- _What is expected_
Search term "onto": copy each line of the data containing it.

══ Extracted material

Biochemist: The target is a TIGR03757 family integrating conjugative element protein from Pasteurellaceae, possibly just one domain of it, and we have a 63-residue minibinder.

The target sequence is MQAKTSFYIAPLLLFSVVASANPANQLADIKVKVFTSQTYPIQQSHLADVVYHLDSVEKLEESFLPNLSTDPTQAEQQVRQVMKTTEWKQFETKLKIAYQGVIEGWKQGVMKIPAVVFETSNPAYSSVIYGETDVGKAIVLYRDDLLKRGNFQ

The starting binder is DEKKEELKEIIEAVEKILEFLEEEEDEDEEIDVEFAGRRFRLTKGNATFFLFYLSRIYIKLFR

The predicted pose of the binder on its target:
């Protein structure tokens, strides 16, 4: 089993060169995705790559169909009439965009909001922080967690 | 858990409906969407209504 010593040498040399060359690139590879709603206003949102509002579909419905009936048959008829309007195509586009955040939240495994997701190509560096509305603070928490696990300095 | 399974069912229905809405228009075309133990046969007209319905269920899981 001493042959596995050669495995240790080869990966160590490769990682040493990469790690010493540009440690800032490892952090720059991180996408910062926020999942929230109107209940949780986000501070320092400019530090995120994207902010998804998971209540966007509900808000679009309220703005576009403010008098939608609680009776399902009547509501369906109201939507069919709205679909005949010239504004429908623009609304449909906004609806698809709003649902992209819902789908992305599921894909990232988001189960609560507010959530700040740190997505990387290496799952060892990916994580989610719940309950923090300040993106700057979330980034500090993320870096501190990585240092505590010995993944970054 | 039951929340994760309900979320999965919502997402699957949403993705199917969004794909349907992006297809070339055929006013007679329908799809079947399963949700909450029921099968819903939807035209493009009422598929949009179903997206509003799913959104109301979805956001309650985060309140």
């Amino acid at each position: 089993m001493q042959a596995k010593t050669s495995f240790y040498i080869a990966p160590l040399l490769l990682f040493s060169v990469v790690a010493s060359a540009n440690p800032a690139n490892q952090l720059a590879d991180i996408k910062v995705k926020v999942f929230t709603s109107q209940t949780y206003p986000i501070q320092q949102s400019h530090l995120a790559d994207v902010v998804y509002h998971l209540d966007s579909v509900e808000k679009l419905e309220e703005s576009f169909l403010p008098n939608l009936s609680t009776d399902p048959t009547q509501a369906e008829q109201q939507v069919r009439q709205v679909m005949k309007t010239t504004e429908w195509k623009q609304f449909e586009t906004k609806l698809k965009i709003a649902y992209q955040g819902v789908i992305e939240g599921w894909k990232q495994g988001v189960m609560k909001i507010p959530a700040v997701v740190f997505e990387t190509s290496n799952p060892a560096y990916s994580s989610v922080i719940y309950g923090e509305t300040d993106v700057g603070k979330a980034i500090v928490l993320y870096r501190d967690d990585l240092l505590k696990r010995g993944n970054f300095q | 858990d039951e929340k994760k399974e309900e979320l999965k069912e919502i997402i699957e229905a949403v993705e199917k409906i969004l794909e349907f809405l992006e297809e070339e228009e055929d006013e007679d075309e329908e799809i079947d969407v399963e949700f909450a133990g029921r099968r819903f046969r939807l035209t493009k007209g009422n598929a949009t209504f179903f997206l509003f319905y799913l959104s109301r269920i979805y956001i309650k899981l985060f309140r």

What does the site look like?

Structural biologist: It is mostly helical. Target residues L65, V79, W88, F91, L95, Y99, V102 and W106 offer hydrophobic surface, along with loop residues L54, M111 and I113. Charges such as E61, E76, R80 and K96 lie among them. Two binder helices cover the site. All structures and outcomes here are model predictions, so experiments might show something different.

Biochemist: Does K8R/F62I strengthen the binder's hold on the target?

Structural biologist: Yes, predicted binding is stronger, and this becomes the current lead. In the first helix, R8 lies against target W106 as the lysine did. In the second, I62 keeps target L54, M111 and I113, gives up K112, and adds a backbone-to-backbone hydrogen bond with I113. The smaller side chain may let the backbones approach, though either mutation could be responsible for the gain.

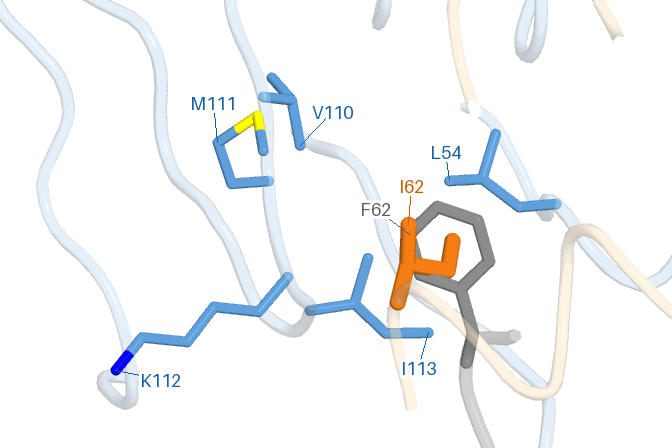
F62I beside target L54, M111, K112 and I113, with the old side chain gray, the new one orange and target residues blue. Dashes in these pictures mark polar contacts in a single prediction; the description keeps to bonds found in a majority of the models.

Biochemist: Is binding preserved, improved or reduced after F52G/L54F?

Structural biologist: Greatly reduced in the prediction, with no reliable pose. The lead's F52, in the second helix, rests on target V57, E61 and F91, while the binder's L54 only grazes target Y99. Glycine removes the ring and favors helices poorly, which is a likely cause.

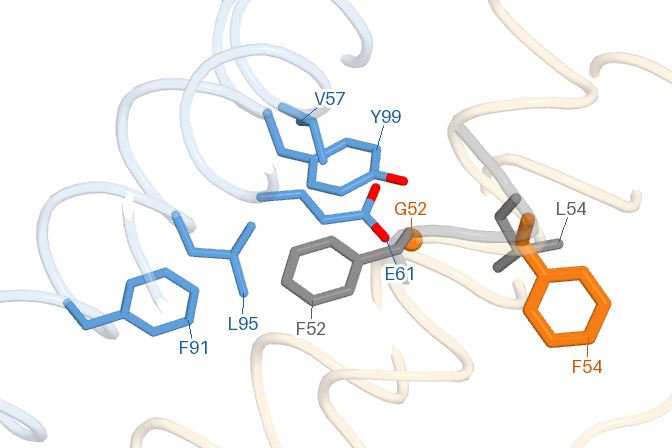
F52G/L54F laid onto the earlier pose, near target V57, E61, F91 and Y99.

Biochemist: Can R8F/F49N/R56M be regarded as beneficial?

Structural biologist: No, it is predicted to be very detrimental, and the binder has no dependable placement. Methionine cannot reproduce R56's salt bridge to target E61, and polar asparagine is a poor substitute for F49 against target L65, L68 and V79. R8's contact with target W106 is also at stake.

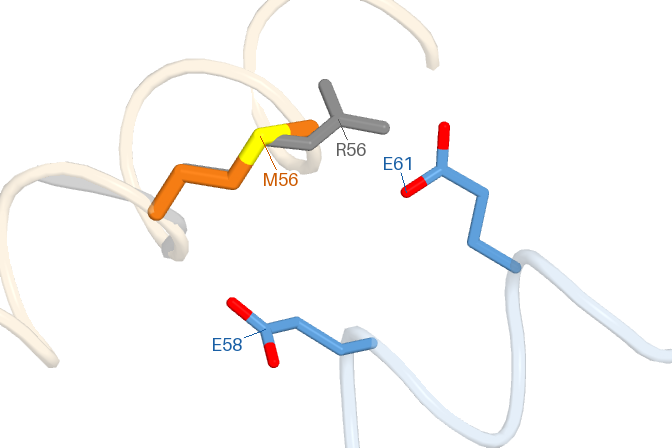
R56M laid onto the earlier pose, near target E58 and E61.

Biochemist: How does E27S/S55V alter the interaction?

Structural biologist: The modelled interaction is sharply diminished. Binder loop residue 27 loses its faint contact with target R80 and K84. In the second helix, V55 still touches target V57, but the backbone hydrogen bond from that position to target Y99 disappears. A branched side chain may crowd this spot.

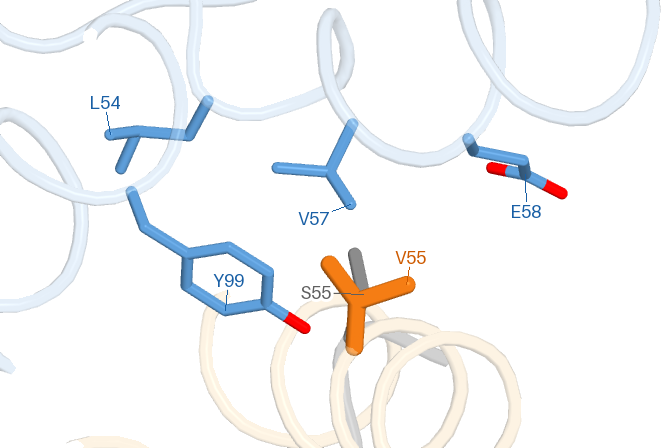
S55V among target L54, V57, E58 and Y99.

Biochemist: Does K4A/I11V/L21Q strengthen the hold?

════

- _Answer box_
F52G/L54F laid onto the earlier pose, near target V57, E61, F91 and Y99.
R56M laid onto the earlier pose, near target E58 and E61.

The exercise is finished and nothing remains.